▶ **WHAT THE TASK ASKS**
In the listing, find every line that has the string "uncertain" and copy it.

◆ ◆ ◆ ◆ ◆

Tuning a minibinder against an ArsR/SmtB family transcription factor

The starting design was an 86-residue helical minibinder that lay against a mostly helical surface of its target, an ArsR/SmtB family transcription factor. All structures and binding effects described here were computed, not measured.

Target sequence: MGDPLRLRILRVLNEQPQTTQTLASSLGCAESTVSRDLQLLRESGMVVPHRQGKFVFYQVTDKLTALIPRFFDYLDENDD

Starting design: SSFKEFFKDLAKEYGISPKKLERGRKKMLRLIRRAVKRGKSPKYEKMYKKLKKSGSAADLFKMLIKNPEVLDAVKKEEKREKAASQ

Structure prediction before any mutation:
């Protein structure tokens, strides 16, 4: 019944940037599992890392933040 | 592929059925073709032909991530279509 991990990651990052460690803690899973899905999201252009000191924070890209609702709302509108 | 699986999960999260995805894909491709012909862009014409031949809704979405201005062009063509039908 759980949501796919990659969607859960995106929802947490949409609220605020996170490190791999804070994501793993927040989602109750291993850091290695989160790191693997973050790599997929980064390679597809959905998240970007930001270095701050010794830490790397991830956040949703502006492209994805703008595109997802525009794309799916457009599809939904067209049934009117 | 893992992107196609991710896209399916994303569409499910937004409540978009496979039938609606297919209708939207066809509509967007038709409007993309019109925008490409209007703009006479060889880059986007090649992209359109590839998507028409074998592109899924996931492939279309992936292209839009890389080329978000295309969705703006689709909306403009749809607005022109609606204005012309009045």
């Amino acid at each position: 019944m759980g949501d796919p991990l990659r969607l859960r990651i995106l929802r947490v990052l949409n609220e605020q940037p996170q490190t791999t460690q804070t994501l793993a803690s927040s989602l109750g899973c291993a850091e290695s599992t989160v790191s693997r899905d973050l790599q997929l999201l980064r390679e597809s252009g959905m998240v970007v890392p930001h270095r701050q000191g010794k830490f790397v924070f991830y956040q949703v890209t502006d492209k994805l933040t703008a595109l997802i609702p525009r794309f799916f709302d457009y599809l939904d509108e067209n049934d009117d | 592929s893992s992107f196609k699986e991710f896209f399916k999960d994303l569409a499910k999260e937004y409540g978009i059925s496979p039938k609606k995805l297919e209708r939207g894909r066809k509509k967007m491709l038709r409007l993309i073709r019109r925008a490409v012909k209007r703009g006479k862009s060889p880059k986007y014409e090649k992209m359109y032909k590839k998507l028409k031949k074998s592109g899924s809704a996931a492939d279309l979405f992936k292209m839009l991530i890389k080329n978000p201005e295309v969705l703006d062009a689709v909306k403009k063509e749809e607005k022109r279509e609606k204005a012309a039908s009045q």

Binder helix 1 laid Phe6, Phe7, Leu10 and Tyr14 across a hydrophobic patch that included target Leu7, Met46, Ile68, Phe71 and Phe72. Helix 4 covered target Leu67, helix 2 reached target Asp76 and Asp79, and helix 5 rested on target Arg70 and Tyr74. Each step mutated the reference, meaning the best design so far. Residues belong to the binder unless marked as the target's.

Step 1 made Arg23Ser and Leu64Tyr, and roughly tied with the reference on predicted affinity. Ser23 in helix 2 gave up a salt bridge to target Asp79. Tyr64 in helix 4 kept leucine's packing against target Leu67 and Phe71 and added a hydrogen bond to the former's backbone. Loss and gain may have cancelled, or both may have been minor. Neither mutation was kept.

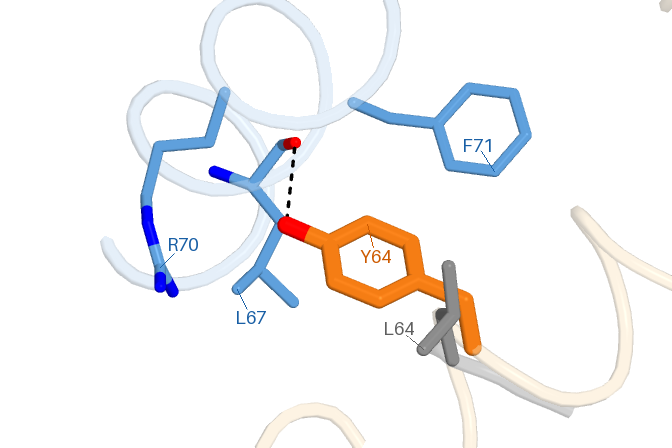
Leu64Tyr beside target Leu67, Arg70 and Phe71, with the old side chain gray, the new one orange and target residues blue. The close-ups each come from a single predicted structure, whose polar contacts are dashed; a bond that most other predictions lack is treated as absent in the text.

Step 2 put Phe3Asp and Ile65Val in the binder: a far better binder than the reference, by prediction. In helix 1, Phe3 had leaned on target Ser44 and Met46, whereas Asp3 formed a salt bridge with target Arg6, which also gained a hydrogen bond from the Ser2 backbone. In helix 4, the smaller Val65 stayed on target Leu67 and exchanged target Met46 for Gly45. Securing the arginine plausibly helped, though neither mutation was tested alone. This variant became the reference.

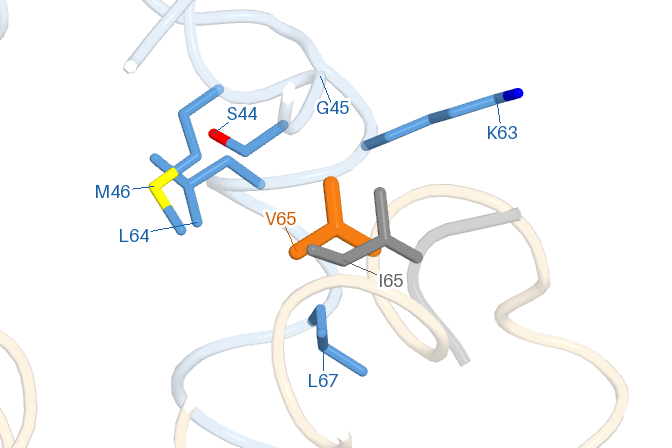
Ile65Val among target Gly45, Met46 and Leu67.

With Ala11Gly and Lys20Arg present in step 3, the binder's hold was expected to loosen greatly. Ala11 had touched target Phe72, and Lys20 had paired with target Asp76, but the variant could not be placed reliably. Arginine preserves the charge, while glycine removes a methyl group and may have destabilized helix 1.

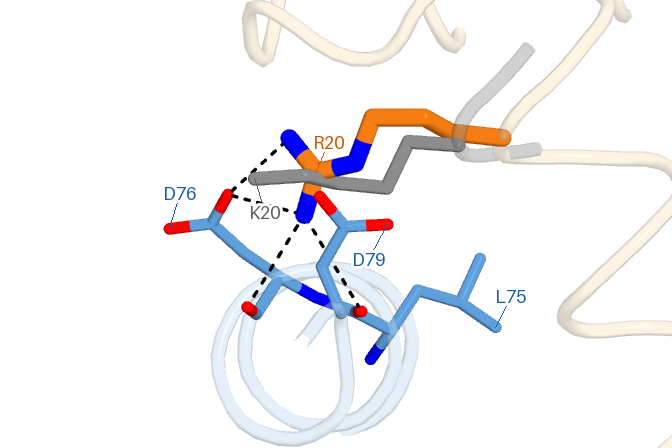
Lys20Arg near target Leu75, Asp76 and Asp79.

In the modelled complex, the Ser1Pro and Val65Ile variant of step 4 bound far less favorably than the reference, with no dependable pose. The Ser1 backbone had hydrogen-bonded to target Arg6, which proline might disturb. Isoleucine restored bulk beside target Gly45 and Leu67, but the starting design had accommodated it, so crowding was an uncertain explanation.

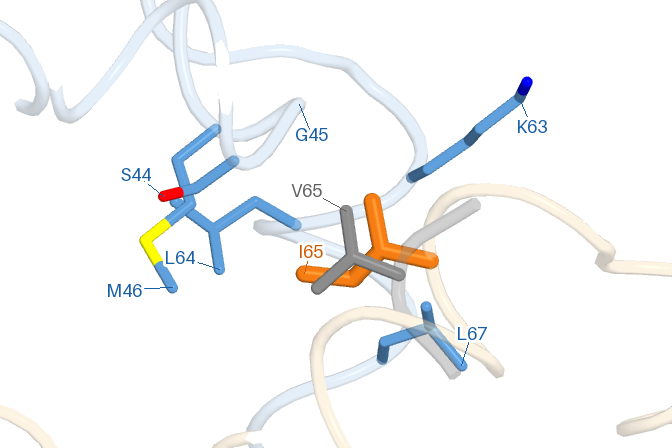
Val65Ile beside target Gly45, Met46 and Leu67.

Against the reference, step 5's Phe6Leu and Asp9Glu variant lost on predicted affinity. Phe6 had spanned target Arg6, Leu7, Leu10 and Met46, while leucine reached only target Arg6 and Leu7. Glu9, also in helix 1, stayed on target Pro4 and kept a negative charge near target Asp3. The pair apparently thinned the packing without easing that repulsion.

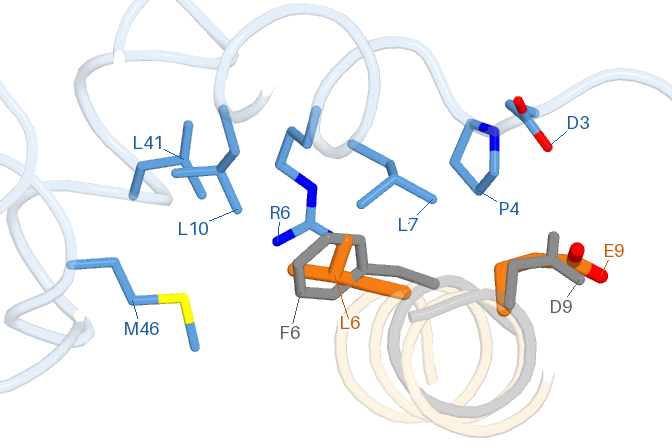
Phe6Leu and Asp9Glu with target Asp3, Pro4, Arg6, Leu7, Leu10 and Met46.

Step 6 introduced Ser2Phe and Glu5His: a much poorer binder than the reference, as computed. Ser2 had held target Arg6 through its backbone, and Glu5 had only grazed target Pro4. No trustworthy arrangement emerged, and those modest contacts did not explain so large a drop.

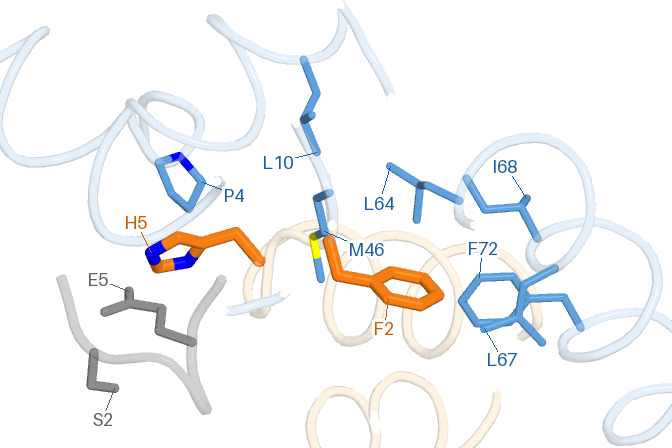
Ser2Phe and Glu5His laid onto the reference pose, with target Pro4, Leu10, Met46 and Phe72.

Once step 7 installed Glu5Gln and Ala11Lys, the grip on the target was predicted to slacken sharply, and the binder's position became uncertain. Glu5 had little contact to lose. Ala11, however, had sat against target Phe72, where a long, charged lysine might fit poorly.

◆ ◆ ◆ ◆ ◆

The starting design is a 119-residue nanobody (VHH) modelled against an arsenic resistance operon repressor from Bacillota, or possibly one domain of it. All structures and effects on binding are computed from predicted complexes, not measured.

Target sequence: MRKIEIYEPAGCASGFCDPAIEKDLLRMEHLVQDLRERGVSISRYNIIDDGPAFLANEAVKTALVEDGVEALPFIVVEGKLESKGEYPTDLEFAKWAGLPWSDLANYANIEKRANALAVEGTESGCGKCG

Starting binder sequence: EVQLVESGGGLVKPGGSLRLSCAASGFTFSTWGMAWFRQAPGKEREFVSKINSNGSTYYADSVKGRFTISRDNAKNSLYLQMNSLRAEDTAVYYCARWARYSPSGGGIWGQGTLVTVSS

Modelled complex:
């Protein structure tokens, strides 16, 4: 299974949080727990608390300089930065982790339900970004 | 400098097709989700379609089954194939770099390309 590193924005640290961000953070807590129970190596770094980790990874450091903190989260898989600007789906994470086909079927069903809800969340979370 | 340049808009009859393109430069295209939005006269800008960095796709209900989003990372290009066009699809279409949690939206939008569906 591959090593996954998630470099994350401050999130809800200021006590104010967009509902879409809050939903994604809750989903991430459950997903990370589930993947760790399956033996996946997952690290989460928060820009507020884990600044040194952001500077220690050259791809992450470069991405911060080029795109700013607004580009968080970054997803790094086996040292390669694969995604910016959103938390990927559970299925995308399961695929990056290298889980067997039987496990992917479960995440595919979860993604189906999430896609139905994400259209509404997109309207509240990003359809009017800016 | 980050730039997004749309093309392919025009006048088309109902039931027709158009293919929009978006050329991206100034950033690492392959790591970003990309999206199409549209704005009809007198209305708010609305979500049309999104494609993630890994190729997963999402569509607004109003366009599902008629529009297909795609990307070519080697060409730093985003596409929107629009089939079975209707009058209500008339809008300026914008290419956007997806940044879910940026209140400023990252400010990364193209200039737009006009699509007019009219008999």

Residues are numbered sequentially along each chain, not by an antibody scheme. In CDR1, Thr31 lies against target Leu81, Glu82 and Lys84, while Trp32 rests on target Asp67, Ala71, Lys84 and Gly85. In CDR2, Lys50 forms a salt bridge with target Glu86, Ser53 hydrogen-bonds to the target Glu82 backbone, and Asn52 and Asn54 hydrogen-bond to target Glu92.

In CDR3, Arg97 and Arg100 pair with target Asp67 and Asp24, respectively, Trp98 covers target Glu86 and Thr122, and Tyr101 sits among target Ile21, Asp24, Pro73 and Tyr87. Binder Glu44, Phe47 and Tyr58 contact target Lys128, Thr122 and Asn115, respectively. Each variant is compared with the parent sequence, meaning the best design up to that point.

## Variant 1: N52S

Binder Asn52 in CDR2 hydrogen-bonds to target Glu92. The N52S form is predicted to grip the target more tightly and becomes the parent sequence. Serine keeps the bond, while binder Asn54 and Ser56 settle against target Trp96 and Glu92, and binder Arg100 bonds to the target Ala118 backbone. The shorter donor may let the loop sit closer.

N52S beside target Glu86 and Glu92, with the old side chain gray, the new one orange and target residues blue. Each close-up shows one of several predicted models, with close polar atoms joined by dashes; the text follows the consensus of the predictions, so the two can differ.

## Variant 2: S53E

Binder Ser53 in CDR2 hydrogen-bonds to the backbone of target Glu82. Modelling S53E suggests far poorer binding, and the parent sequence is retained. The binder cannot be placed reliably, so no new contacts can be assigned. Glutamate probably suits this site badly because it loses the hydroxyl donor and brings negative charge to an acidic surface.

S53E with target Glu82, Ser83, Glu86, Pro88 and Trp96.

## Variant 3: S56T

◆ ◆ ◆ ◆ ◆

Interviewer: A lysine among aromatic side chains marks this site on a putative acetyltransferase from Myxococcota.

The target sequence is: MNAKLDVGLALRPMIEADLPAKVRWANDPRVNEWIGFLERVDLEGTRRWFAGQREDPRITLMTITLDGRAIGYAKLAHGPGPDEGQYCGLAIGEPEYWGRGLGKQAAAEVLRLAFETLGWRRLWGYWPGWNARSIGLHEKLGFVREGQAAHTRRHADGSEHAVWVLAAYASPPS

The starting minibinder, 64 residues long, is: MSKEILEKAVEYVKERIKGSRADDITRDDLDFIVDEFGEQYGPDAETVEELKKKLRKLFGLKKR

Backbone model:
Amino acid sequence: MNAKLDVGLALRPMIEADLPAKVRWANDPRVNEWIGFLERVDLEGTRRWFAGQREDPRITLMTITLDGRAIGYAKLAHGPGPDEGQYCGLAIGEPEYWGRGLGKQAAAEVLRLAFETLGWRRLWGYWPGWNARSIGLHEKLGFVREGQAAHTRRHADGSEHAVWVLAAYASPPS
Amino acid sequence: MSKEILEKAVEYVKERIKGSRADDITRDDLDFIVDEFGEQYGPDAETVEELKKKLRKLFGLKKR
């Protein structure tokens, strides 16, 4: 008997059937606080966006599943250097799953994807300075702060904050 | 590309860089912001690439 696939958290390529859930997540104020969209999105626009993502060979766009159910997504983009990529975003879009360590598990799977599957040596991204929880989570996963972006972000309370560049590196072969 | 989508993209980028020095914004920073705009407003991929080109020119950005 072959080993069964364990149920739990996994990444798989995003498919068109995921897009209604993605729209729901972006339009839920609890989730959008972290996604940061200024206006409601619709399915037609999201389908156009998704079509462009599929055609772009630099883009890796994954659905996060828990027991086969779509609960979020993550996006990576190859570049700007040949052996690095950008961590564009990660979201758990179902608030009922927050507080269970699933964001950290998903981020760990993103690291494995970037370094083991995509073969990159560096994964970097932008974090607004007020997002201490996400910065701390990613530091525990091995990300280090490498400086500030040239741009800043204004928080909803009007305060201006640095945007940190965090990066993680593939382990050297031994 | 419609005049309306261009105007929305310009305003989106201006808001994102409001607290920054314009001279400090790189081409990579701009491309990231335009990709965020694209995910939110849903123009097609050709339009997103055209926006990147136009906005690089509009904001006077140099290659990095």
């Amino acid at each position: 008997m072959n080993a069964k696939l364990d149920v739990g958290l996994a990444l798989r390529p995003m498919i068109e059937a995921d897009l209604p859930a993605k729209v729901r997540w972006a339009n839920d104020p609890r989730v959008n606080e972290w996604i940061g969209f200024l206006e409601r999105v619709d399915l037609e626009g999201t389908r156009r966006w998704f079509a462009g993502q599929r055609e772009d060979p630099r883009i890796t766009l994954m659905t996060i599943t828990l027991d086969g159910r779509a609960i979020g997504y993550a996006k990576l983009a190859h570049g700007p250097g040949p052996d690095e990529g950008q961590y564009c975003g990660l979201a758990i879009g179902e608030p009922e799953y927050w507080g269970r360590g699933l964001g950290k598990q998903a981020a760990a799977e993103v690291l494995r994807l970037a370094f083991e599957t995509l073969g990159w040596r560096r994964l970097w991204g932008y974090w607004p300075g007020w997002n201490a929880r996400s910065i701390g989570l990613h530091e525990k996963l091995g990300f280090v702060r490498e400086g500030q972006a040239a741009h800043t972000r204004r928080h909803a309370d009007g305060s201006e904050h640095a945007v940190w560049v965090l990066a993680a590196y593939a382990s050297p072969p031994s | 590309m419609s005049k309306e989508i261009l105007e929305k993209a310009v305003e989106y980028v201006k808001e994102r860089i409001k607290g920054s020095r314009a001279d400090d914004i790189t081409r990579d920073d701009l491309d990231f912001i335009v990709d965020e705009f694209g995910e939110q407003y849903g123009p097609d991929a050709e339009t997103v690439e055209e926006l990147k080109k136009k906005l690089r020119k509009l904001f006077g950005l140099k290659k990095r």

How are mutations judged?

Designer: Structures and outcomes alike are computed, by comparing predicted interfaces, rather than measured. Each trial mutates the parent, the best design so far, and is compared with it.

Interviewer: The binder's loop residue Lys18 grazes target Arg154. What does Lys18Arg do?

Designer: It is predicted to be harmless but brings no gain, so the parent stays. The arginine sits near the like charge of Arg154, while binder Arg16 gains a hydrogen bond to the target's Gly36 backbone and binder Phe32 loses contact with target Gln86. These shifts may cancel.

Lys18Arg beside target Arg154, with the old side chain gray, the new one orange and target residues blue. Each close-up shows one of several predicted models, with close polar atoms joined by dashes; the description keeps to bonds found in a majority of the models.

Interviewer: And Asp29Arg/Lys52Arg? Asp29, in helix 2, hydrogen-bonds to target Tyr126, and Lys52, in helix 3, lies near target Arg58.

◆ ◆ ◆ ◆ ◆

▶ **ANSWER**
In the modelled complex, the Ser1Pro and Val65Ile variant of step 4 bound far less favorably than the reference, with no dependable pose. The Ser1 backbone had hydrogen-bonded to target Arg6, which proline might disturb. Isoleucine restored bulk beside target Gly45 and Leu67, but the starting design had accommodated it, so crowding was an uncertain explanation.
Once step 7 installed Glu5Gln and Ala11Lys, the grip on the target was predicted to slacken sharply, and the binder's position became uncertain. Glu5 had little contact to lose. Ala11, however, had sat against target Phe72, where a long, charged lysine might fit poorly.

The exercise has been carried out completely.